On the 21st, export cars are lined up at Pyeongtaek Port in Gyeonggi-do. /Courtesy of Yonhap News Agency

An analysis has indicated that the United States will be the country most affected by the tariff policy of the Donald Trump administration. Damage to Korea and Japan is expected to be relatively minor.

The Japan External Trade Organization (JETRO) announced the results of this analysis on the 22nd. This survey was conducted using a simulation method to assess the impact of the reciprocal tariff measures announced by the Trump administration this month, taking into comprehensive account the Free Trade Agreement (FTA) tariff rates.

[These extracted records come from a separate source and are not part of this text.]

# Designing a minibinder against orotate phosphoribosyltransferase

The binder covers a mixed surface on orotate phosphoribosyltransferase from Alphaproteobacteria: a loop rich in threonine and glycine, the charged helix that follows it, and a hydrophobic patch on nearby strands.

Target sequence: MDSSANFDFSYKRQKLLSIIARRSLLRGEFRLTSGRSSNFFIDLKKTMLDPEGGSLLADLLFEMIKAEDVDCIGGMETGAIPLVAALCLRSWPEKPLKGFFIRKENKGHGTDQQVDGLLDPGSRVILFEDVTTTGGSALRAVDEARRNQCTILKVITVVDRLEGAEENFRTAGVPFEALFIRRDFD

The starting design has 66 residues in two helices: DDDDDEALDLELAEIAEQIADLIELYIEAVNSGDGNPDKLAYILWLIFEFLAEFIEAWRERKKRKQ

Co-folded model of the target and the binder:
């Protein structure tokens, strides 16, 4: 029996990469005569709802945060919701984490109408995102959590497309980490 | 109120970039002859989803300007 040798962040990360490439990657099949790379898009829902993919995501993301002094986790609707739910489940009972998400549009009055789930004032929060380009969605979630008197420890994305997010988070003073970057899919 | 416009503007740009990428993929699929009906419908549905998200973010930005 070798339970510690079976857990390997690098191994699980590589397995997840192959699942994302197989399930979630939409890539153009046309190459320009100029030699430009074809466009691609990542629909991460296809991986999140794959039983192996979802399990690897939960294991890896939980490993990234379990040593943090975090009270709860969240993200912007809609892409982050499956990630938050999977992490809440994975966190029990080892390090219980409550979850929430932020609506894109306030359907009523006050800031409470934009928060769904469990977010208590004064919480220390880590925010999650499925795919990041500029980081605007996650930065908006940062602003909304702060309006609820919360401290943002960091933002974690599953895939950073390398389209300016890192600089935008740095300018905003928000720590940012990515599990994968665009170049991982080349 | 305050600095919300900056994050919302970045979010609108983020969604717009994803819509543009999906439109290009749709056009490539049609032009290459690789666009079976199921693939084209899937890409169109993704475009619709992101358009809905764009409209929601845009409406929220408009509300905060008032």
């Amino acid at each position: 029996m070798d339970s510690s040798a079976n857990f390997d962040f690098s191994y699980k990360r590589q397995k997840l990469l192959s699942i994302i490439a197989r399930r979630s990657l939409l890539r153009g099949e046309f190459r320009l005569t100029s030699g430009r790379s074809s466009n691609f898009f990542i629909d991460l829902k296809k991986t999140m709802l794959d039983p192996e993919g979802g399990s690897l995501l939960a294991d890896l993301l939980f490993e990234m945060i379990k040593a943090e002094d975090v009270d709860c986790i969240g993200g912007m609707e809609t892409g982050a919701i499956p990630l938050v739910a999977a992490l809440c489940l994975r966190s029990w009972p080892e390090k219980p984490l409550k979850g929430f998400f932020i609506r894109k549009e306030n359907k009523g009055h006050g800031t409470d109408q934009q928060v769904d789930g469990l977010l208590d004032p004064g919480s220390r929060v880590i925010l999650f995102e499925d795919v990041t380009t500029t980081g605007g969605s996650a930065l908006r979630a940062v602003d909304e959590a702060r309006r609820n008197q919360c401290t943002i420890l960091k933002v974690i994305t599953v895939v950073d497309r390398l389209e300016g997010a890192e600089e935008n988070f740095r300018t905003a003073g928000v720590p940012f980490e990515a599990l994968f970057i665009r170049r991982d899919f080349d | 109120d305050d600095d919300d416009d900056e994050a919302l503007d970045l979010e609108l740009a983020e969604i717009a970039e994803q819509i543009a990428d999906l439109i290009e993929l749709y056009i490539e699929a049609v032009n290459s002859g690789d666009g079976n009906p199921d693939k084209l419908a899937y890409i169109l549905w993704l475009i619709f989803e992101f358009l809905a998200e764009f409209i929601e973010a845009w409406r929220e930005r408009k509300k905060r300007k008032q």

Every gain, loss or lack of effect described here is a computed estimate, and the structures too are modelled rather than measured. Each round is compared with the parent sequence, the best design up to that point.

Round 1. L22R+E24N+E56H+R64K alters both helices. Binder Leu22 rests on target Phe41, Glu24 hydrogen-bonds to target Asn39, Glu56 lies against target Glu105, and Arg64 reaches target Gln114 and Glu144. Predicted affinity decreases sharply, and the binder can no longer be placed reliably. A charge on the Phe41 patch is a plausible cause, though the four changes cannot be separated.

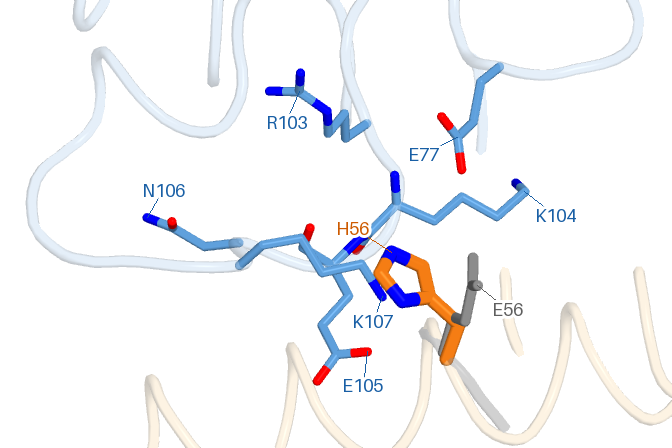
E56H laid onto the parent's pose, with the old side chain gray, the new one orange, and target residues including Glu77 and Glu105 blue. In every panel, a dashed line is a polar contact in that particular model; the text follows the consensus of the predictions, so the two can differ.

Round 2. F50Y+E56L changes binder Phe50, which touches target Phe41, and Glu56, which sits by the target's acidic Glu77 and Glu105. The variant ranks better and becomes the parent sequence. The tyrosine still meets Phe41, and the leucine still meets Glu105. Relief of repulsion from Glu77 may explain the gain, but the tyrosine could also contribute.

The tariff is shown to significantly reduce economic growth in the United States. The country's gross domestic product (GDP) in 2027 is expected to decrease by 5.2%, particularly with the automotive industry's growth rate anticipated to plummet by about 9%.

China is also expected to suffer considerable economic damage. China's GDP in 2027 is projected to decrease by 1.9%. On the other hand, the Japan External Trade Organization predicted that other countries could benefit from reduced exports to the U.S. due to tariffs on China.

The Japan External Trade Organization projected that Korea's GDP in 2027 would decrease by 0.1%, while Japan's GDP is expected to increase by 0.2%. However, when examining the automotive industry alone, both Korea and Japan are expected to see declines of approximately 2.9% and 1.9%, respectively, indicating that the damage is not insignificant.

Additionally, the European Union (EU) is expected to see a 0.3% increase in GDP by 2027. Notably, GDP for Canada and Mexico, which were the first countries subjected to tariffs by the Trump administration, is projected to increase by 2.9% and 4%, respectively, in 2027.

The Japan External Trade Organization stated, "Until now, in cases of imposing tariffs on specific countries, only some nations experienced disadvantages, but this reciprocal tariff policy affects many countries, which complicates its impact on the economy."